Content starts

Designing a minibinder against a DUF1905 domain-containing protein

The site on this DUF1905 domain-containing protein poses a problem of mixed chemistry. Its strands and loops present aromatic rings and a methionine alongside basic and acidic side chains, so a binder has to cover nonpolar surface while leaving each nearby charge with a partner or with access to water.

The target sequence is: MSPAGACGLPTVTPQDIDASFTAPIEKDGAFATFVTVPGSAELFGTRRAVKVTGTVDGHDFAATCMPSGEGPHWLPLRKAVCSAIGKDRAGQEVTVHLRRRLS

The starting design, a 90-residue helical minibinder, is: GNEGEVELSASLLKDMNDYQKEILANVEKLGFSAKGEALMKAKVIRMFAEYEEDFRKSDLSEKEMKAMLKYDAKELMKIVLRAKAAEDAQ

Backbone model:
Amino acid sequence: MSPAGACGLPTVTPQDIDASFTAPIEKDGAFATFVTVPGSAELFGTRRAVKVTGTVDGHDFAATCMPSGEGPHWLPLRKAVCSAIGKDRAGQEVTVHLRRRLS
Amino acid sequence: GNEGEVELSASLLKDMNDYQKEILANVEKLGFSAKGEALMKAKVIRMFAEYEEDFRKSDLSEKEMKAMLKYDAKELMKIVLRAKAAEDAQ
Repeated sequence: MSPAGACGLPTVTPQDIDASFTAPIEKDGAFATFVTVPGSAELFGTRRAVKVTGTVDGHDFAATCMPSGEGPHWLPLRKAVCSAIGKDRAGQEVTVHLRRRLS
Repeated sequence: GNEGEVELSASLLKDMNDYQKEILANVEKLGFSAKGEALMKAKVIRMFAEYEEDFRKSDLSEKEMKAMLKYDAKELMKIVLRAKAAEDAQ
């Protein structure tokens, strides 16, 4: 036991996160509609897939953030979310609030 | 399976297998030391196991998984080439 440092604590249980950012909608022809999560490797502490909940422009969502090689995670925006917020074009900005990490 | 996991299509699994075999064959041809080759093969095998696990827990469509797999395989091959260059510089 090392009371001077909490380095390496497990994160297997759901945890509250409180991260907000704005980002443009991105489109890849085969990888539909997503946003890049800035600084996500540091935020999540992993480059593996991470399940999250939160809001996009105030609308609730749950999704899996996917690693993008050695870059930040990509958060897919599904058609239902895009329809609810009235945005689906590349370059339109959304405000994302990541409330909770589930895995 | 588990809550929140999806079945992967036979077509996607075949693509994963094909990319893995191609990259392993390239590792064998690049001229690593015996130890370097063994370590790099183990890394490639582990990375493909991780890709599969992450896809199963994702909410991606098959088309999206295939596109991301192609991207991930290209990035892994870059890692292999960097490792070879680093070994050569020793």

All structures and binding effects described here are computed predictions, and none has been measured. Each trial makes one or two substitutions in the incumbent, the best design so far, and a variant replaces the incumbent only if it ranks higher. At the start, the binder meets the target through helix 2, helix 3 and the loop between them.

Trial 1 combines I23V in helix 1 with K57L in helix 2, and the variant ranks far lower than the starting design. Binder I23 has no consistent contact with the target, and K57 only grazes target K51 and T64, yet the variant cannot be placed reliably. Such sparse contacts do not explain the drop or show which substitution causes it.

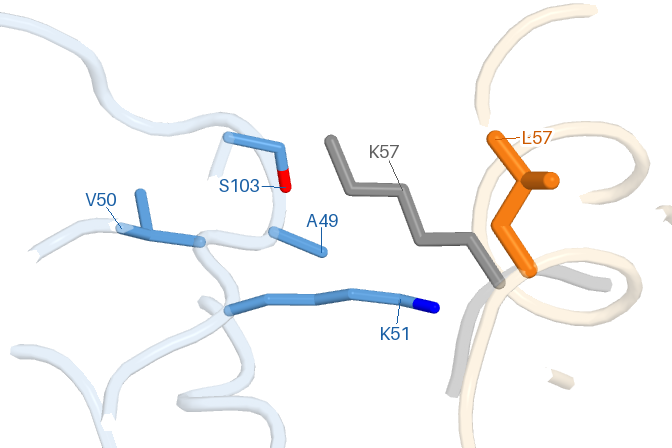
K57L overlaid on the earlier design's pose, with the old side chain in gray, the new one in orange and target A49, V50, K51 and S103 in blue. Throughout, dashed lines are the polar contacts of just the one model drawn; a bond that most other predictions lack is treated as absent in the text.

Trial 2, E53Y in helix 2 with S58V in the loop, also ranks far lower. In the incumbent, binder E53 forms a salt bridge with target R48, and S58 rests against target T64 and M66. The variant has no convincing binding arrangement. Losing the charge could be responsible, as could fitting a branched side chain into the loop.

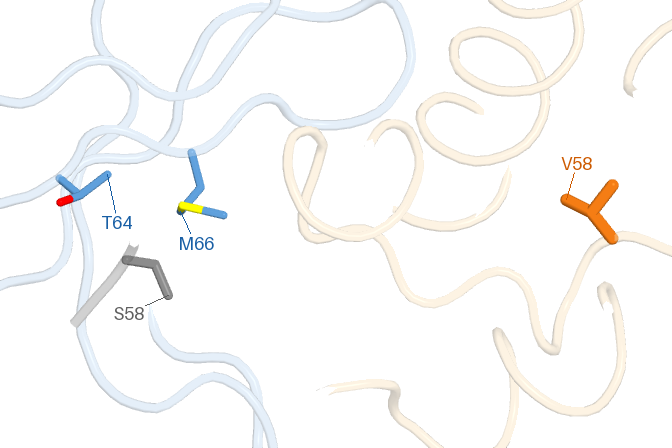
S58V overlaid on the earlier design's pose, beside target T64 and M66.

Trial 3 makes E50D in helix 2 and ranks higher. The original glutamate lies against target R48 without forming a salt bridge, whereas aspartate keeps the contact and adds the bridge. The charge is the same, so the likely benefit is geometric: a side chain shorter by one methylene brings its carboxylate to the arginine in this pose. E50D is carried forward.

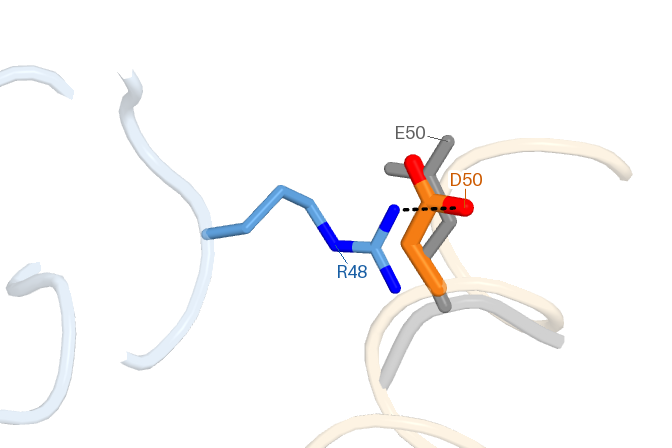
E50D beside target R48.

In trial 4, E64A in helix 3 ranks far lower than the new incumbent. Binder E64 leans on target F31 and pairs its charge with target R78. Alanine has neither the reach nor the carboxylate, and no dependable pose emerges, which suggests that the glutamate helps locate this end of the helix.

Content ends

Please copy exactly, and only, the lines from the line containing "E50D beside target R48." through the last line of the records, with both ends included.

- **SOLVED EXERCISE**
E50D beside target R48.

In trial 4, E64A in helix 3 ranks far lower than the new incumbent. Binder E64 leans on target F31 and pairs its charge with target R78. Alanine has neither the reach nor the carboxylate, and no dependable pose emerges, which suggests that the glutamate helps locate this end of the helix.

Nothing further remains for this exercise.